◆ **Source material**
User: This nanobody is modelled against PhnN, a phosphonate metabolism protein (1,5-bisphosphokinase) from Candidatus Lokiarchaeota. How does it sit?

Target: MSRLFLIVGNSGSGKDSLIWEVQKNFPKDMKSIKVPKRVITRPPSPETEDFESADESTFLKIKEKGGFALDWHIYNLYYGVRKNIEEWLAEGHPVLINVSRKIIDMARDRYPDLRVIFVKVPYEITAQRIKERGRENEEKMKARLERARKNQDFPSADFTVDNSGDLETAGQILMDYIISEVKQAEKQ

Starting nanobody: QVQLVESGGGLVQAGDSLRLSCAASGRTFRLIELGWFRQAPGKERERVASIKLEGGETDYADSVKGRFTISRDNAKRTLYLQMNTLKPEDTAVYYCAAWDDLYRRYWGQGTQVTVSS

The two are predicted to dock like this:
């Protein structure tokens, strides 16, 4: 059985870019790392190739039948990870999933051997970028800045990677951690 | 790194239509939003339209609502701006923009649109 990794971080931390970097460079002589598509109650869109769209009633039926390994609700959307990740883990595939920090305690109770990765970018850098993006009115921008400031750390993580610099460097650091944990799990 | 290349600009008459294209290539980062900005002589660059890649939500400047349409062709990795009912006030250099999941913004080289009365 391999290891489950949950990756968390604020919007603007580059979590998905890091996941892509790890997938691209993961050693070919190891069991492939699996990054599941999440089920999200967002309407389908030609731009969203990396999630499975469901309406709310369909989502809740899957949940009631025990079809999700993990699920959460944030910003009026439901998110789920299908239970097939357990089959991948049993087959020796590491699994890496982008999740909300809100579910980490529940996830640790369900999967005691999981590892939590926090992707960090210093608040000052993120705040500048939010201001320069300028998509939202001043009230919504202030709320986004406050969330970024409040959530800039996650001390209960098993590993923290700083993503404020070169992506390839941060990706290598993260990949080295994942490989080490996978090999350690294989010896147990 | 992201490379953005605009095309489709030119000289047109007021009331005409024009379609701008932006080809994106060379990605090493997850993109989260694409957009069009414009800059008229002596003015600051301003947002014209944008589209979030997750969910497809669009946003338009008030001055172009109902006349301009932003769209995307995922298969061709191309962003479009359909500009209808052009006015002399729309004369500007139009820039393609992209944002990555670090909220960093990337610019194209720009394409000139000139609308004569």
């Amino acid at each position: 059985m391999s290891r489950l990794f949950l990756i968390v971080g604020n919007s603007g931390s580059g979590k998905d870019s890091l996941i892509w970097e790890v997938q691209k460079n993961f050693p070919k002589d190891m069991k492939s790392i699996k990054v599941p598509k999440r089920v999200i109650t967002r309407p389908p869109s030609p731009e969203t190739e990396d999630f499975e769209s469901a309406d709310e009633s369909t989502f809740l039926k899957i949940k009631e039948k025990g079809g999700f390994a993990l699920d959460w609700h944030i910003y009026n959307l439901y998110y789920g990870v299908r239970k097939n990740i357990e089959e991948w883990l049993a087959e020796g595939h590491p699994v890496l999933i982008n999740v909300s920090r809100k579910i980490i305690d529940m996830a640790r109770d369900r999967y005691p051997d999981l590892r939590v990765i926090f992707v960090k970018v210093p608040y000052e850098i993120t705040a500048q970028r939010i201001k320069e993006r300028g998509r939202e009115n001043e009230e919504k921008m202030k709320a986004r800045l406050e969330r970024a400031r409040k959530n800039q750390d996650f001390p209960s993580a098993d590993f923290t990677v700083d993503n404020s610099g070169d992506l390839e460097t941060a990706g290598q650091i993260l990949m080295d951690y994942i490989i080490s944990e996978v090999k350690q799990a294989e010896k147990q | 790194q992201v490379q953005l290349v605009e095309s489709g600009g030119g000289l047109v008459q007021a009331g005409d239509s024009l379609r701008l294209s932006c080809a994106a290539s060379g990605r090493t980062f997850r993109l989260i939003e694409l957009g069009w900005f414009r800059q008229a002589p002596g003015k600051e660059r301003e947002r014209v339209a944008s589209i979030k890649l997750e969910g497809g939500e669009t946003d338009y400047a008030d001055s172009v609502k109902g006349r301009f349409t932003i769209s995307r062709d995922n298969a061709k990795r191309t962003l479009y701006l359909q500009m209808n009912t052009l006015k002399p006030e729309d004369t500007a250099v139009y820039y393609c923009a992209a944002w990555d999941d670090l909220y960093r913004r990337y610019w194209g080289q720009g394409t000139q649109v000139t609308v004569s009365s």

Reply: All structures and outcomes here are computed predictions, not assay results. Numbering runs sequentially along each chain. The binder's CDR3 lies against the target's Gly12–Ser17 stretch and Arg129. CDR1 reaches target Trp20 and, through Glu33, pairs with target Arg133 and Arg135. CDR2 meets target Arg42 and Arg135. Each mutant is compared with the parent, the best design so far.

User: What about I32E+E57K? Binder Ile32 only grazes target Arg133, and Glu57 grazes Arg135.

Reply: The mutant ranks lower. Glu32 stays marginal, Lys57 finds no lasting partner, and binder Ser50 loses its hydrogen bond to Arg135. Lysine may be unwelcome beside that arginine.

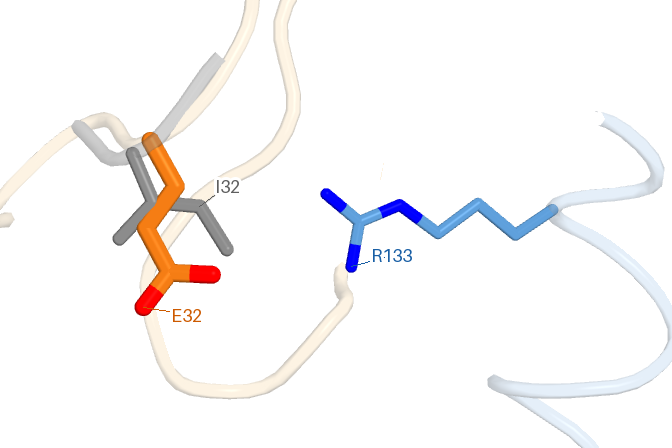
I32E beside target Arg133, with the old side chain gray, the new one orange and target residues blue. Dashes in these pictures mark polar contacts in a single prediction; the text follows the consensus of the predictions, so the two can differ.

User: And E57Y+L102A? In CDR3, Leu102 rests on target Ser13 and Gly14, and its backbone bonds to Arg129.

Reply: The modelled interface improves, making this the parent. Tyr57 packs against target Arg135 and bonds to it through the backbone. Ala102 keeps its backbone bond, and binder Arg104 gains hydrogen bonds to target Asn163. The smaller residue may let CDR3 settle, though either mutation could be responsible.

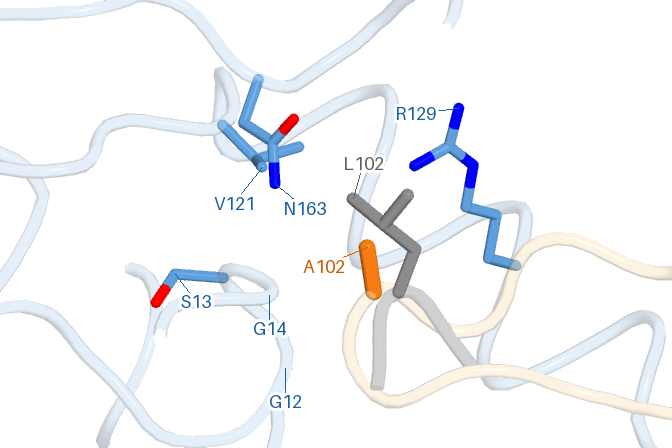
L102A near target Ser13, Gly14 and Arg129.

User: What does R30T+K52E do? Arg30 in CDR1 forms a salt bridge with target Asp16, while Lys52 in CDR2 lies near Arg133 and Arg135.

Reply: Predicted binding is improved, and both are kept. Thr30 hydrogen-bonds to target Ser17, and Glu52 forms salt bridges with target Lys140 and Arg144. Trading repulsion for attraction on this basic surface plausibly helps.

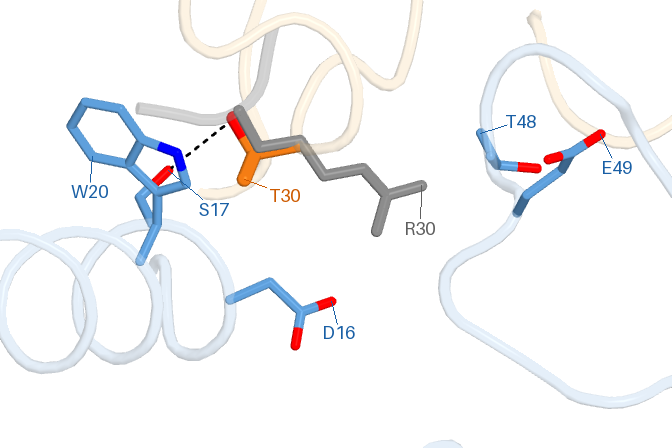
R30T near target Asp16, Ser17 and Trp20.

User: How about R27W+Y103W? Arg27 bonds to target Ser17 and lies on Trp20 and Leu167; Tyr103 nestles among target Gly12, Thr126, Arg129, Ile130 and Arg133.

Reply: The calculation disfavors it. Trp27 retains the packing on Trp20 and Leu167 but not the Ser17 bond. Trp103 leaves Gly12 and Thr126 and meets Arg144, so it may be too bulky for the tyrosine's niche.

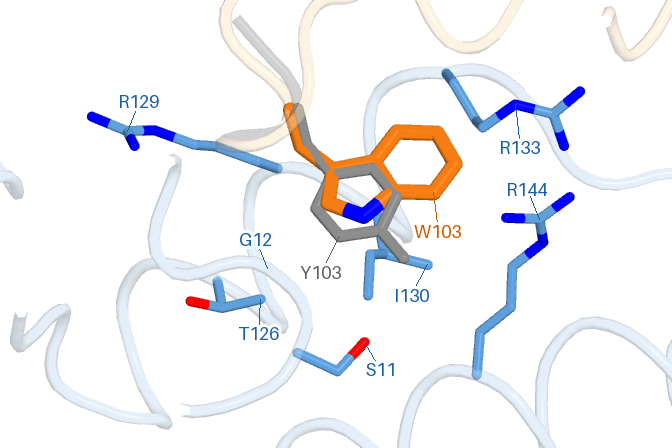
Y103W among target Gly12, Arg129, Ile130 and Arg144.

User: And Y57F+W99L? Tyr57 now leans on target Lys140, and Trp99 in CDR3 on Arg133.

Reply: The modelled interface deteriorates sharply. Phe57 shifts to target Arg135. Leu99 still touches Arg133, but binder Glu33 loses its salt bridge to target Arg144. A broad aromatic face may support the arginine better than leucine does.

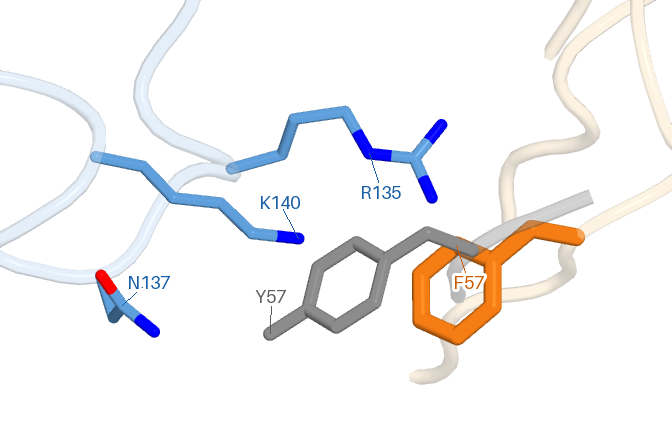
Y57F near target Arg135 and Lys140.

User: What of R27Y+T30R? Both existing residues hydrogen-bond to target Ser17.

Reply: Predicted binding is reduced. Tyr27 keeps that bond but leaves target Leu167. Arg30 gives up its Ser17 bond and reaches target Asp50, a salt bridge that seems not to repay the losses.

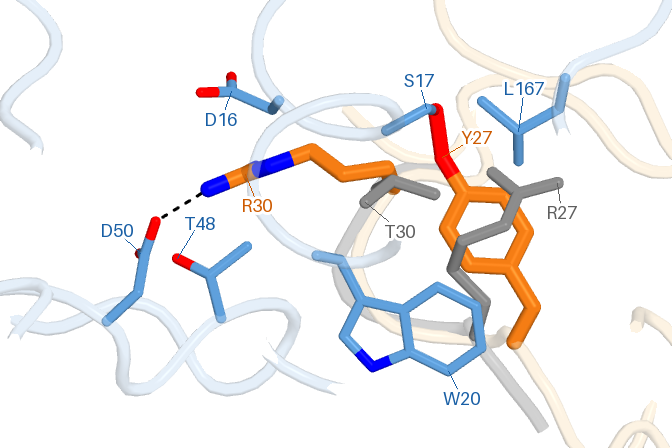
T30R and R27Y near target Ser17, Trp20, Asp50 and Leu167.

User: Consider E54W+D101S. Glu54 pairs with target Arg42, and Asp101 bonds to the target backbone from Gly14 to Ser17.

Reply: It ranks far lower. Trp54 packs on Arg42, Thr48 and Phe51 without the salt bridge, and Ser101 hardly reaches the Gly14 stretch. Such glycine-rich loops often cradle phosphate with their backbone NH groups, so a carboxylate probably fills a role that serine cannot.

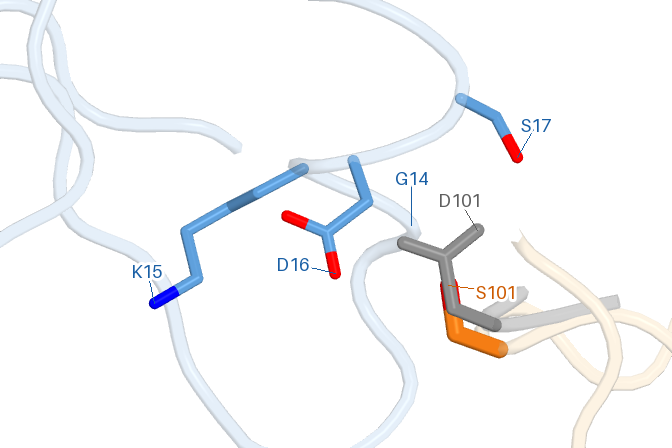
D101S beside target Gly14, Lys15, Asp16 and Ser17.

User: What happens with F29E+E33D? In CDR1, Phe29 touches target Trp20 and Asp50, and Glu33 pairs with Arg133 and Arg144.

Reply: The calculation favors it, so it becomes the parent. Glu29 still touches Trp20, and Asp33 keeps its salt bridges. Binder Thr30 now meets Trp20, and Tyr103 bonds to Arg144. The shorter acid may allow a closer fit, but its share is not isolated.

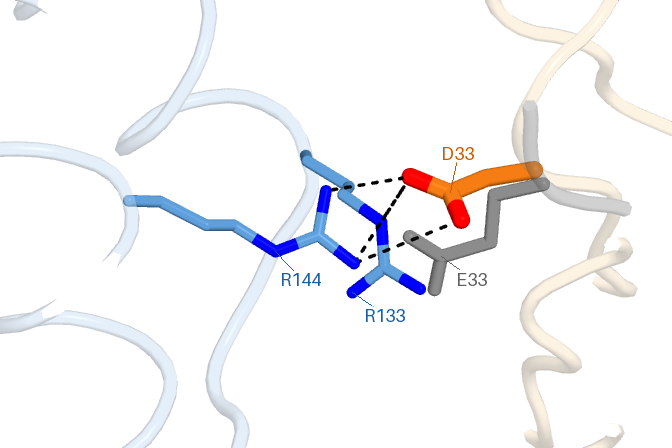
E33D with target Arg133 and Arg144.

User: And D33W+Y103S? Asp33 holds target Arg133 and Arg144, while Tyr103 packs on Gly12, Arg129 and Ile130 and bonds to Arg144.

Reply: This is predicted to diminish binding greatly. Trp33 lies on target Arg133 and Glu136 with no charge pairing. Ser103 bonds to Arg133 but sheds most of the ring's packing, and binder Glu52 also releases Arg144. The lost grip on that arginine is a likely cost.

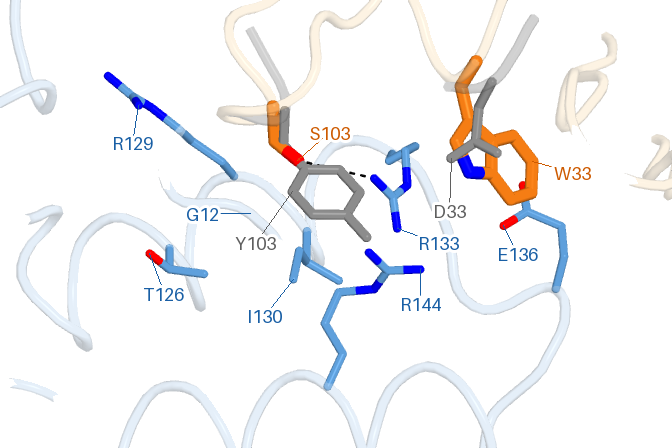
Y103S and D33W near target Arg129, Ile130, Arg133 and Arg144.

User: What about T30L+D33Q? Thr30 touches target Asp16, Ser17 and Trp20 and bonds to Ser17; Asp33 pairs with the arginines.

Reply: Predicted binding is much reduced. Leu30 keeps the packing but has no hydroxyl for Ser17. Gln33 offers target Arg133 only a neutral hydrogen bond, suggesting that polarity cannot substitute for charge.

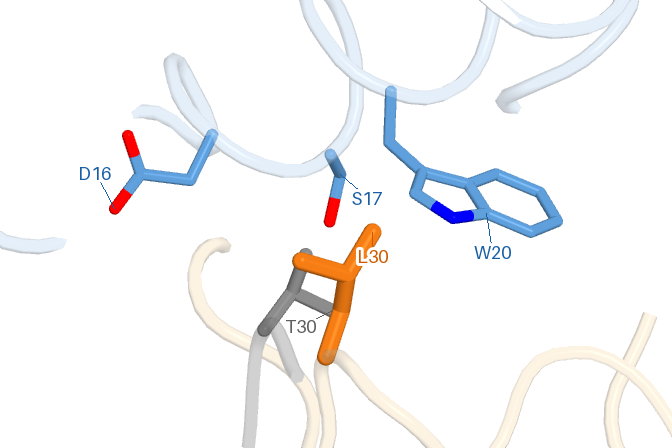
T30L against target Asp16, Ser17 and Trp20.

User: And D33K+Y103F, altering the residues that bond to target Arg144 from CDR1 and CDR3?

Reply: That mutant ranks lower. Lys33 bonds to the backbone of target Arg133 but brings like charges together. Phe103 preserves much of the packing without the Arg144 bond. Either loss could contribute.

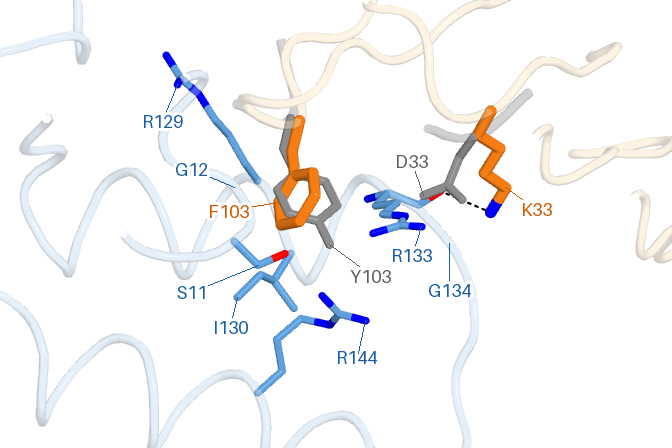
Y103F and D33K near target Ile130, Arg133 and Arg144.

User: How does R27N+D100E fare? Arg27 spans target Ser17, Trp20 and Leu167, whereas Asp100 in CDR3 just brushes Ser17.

◆ **To do**
From the first line of the listing above to the line with "The two are", please transcribe each line exactly, both ends included, and nothing beyond that.

◆ **Reply to the task**
User: This nanobody is modelled against PhnN, a phosphonate metabolism protein (1,5-bisphosphokinase) from Candidatus Lokiarchaeota. How does it sit?

Target: MSRLFLIVGNSGSGKDSLIWEVQKNFPKDMKSIKVPKRVITRPPSPETEDFESADESTFLKIKEKGGFALDWHIYNLYYGVRKNIEEWLAEGHPVLINVSRKIIDMARDRYPDLRVIFVKVPYEITAQRIKERGRENEEKMKARLERARKNQDFPSADFTVDNSGDLETAGQILMDYIISEVKQAEKQ

Starting nanobody: QVQLVESGGGLVQAGDSLRLSCAASGRTFRLIELGWFRQAPGKERERVASIKLEGGETDYADSVKGRFTISRDNAKRTLYLQMNTLKPEDTAVYYCAAWDDLYRRYWGQGTQVTVSS

The two are predicted to dock like this:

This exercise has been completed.